BEGIN

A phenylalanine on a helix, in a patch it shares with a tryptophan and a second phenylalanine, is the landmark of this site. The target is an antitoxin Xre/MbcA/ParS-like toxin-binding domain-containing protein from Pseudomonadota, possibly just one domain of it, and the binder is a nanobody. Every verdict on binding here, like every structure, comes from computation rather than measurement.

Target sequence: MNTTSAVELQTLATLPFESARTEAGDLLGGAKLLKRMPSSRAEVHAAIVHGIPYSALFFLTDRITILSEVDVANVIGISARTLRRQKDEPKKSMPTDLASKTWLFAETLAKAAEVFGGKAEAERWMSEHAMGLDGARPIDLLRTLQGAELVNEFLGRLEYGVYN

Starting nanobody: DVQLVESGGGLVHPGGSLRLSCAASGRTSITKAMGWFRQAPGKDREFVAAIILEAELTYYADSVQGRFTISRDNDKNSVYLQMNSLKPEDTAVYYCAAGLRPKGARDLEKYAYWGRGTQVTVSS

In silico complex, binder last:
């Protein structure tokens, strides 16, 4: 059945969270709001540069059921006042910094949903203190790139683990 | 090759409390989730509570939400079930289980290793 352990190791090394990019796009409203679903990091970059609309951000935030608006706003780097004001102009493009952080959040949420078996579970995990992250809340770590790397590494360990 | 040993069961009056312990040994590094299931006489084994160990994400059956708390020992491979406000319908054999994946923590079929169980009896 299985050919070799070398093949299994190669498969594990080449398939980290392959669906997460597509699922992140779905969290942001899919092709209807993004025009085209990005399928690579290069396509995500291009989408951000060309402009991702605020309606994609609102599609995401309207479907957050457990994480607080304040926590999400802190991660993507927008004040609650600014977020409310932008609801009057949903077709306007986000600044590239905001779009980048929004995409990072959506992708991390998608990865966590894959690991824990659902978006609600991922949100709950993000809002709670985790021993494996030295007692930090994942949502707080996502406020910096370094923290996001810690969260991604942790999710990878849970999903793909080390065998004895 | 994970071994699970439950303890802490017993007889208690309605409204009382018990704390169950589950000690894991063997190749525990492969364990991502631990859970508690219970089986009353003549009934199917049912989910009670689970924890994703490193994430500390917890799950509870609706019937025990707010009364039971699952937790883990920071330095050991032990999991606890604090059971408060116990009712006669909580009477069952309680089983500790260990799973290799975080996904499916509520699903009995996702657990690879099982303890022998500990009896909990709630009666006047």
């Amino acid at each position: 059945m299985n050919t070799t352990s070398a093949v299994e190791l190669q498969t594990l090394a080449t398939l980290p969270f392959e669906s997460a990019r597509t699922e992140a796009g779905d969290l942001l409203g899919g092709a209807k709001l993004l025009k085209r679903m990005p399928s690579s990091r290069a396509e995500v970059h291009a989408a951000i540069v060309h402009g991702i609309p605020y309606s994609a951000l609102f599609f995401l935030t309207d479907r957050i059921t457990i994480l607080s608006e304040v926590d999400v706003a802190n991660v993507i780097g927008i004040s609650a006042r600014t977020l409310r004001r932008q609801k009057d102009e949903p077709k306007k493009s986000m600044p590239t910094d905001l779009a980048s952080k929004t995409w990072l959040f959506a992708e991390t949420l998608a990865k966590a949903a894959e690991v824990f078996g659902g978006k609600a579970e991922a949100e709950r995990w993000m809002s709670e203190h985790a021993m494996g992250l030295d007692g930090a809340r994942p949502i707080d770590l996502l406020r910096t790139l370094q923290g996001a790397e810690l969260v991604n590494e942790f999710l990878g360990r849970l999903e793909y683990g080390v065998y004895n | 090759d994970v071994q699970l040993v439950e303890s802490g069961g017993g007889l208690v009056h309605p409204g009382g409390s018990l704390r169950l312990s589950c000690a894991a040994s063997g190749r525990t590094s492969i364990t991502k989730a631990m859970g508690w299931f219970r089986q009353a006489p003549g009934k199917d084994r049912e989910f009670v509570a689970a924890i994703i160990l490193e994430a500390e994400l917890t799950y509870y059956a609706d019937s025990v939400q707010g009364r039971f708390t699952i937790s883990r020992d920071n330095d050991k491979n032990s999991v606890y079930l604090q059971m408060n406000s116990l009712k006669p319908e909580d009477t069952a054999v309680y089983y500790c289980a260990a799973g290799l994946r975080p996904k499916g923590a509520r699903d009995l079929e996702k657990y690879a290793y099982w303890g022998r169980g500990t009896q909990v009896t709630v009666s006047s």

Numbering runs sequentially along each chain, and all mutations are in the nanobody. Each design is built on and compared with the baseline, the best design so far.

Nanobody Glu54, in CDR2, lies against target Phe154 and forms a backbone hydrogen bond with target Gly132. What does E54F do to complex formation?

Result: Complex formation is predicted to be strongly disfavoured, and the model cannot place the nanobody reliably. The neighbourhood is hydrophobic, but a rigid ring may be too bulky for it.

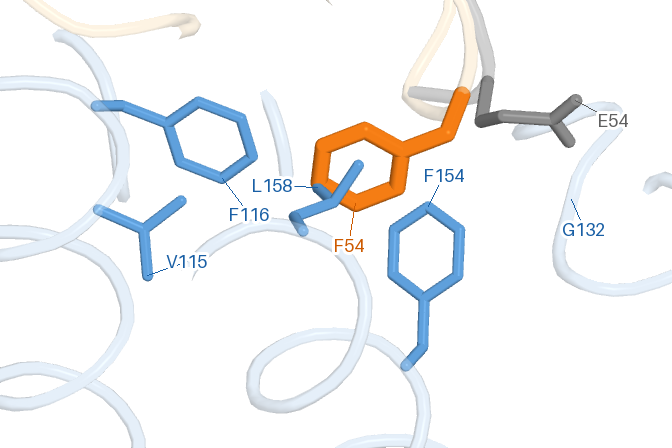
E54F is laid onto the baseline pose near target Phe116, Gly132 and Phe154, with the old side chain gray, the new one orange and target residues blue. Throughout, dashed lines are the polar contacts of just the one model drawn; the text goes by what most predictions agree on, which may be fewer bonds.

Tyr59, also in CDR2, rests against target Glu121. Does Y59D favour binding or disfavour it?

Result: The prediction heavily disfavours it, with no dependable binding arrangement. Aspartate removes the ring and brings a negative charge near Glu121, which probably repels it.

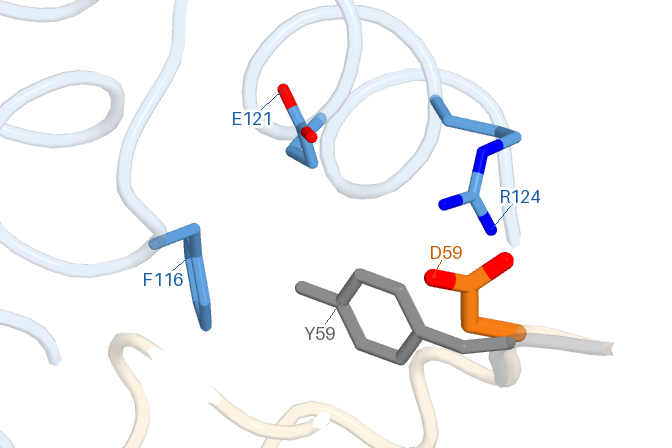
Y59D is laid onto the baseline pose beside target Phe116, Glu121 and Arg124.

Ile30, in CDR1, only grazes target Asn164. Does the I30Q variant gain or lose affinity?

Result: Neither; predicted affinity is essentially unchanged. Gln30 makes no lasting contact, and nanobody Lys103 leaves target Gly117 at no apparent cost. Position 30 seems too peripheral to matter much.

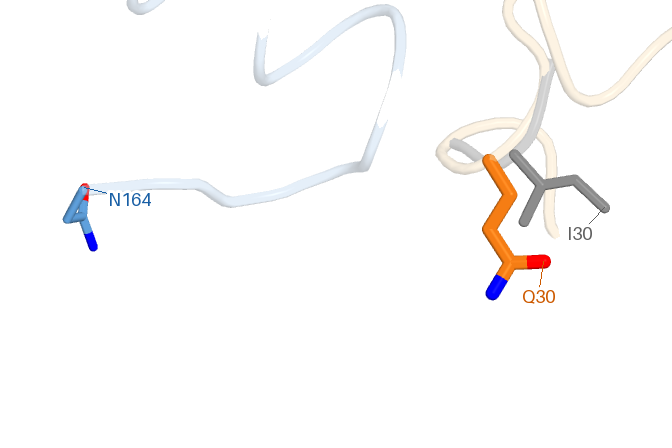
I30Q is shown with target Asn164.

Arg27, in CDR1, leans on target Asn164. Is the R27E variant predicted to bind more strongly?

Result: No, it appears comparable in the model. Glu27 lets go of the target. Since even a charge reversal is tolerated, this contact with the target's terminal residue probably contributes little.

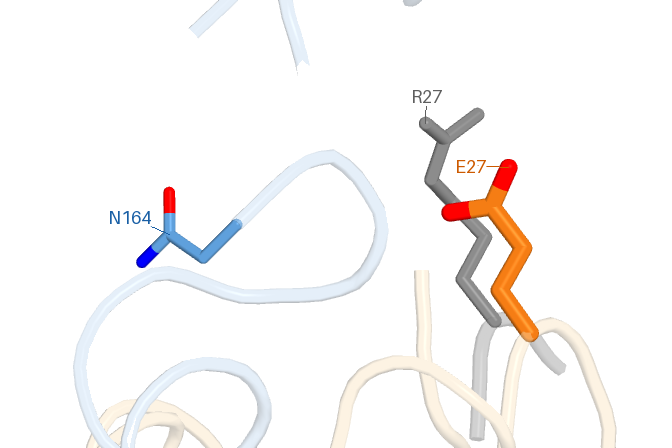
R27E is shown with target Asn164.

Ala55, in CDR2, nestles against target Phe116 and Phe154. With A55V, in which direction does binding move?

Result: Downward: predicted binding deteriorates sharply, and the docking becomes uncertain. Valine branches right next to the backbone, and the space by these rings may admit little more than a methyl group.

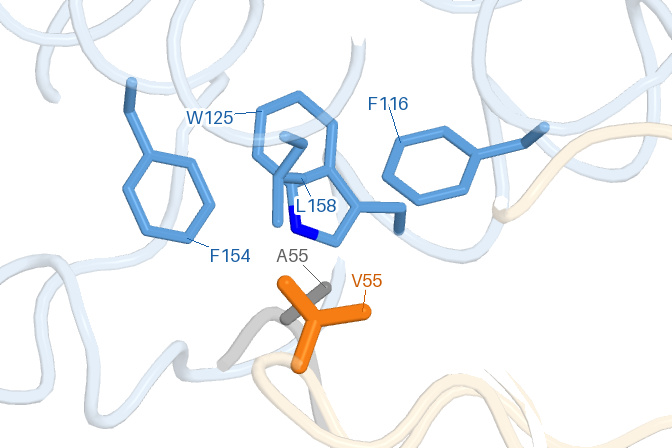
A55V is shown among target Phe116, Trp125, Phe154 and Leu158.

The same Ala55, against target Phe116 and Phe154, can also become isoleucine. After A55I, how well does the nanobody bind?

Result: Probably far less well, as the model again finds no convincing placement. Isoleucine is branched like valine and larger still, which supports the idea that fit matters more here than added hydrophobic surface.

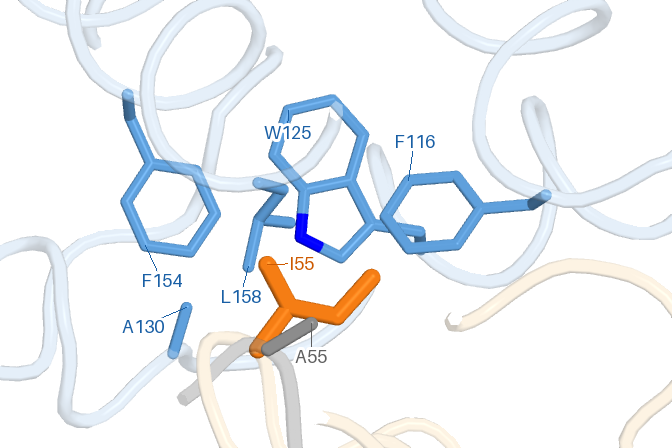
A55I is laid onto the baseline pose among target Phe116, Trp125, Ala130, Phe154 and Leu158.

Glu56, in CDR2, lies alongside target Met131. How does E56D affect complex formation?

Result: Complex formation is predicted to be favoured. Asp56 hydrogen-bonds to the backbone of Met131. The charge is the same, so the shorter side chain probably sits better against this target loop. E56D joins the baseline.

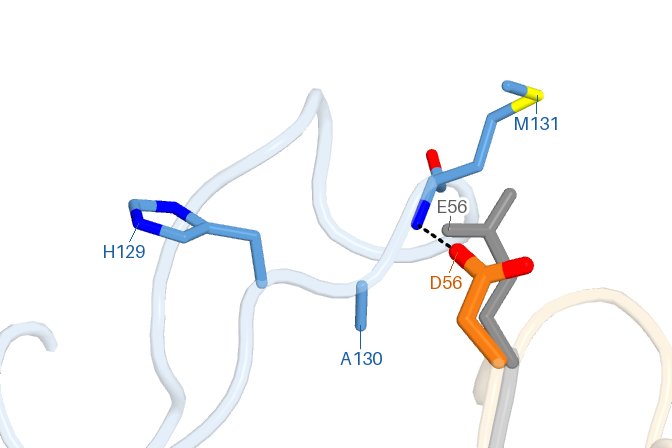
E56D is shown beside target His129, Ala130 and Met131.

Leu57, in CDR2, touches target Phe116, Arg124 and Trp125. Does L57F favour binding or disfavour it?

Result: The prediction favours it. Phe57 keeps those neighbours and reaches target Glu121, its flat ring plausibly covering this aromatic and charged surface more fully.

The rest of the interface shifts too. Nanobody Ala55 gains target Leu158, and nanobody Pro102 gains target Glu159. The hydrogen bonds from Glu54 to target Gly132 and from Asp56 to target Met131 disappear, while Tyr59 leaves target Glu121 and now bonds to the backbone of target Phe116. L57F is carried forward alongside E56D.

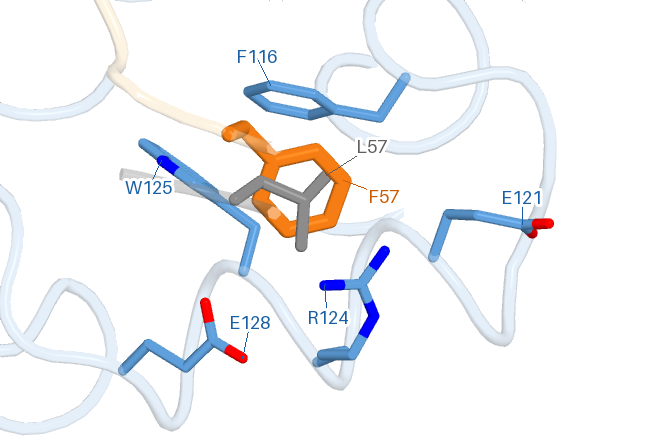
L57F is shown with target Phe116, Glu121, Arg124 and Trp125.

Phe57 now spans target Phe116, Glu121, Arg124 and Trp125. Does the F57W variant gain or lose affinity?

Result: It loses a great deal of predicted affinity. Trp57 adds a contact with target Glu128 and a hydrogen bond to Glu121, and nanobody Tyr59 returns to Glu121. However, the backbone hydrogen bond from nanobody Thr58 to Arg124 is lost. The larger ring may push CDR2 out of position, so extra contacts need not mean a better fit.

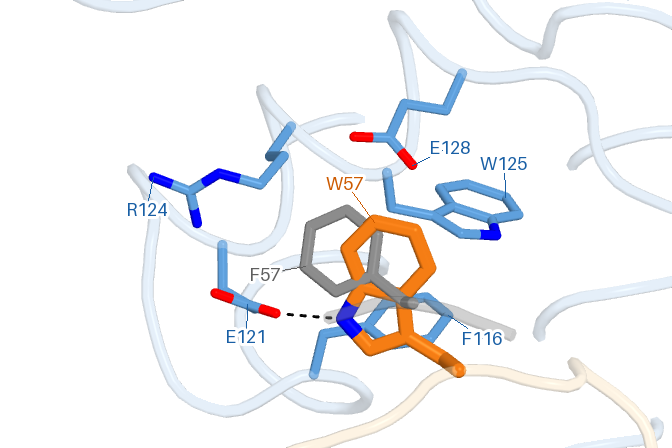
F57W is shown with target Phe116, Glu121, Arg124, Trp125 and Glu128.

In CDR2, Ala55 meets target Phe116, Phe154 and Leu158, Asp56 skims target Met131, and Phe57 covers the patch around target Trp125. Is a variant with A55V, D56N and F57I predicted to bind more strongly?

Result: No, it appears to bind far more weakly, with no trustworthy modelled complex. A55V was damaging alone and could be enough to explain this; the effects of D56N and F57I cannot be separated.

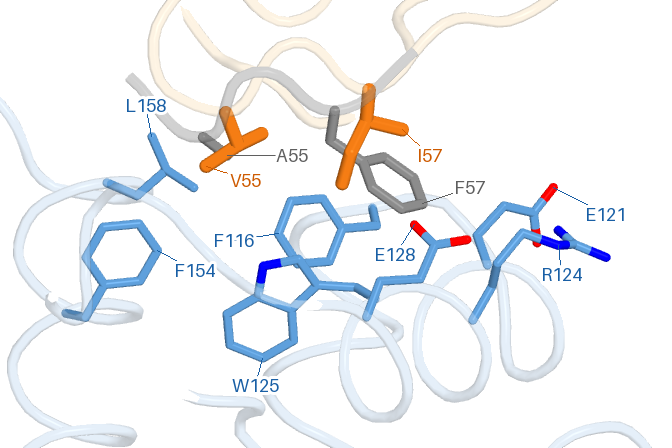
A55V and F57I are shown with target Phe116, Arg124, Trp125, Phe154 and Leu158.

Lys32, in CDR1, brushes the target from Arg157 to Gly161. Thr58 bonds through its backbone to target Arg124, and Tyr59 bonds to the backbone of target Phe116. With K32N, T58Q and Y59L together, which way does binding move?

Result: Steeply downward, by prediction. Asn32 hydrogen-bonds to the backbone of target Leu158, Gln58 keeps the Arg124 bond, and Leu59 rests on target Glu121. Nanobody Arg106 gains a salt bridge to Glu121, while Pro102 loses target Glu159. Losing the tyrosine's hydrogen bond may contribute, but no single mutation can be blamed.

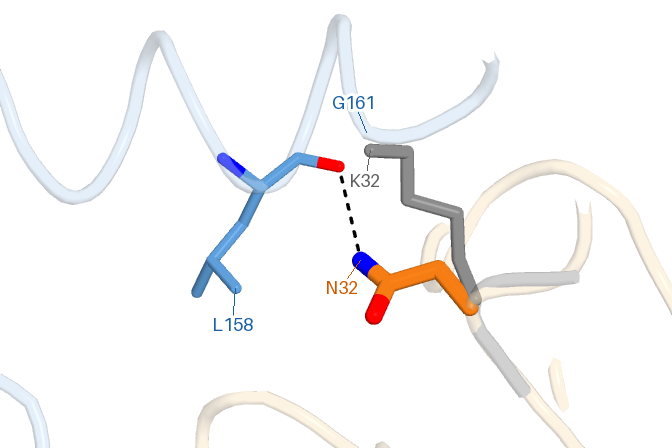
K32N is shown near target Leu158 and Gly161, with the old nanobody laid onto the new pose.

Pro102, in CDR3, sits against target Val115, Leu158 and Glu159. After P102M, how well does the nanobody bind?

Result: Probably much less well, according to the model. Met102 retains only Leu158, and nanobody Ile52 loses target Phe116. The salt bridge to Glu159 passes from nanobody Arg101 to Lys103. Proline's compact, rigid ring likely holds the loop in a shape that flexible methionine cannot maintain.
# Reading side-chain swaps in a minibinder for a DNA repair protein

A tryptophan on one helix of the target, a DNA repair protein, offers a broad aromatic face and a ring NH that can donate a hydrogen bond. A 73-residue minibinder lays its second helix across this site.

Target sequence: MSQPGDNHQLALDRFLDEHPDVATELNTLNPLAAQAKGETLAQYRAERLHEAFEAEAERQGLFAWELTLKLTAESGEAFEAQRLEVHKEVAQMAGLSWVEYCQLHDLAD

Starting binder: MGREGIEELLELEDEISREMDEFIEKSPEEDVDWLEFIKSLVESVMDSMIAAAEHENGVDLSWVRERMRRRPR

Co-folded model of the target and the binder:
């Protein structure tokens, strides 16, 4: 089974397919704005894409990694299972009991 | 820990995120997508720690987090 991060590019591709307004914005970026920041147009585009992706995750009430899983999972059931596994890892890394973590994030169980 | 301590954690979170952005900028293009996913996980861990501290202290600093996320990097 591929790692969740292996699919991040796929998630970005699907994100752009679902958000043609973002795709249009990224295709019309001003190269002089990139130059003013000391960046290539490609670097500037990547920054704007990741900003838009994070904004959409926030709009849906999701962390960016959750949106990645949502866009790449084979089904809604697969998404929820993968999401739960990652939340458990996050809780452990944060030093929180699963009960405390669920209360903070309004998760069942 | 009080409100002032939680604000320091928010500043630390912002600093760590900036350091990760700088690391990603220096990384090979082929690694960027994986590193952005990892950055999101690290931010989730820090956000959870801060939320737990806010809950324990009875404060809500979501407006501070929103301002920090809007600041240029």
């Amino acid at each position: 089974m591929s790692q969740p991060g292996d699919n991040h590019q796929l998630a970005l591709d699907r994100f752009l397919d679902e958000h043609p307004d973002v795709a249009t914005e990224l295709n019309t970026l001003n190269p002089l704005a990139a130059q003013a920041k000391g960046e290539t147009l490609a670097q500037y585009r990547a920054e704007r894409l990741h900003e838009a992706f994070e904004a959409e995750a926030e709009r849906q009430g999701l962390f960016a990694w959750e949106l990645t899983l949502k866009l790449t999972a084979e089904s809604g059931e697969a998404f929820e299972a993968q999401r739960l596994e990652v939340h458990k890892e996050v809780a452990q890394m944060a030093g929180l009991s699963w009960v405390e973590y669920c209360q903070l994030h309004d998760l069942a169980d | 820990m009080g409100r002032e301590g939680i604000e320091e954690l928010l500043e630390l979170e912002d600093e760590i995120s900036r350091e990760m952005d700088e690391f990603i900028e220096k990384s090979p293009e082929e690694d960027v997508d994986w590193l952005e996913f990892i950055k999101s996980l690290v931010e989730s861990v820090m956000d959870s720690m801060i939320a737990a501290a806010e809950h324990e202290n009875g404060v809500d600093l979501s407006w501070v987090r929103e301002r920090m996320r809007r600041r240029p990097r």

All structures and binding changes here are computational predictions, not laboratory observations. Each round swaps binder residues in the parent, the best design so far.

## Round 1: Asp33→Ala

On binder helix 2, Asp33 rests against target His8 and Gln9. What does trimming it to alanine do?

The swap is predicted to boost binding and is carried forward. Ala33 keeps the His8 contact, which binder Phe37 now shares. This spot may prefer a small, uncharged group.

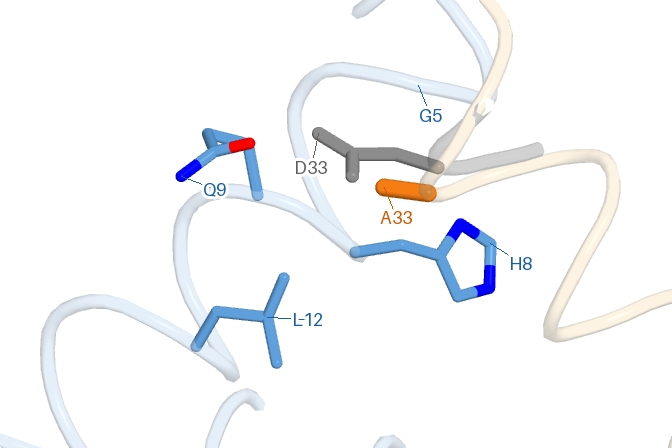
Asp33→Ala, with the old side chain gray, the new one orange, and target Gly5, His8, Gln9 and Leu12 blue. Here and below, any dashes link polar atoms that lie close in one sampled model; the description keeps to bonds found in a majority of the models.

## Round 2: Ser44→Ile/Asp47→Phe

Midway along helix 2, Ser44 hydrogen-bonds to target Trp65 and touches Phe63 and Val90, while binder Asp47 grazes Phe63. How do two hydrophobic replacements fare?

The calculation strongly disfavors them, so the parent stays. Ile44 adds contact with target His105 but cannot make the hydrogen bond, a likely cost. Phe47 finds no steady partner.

END

BRIEF:
Return the span of lines in the data above that opens at the line with "A tryptophan on" and closes at the line with "Co-folded model of", exactly, ends included, nothing else.

ANSWER SPACE:
A tryptophan on one helix of the target, a DNA repair protein, offers a broad aromatic face and a ring NH that can donate a hydrogen bond. A 73-residue minibinder lays its second helix across this site.

Target sequence: MSQPGDNHQLALDRFLDEHPDVATELNTLNPLAAQAKGETLAQYRAERLHEAFEAEAERQGLFAWELTLKLTAESGEAFEAQRLEVHKEVAQMAGLSWVEYCQLHDLAD

Starting binder: MGREGIEELLELEDEISREMDEFIEKSPEEDVDWLEFIKSLVESVMDSMIAAAEHENGVDLSWVRERMRRRPR

Co-folded model of the target and the binder:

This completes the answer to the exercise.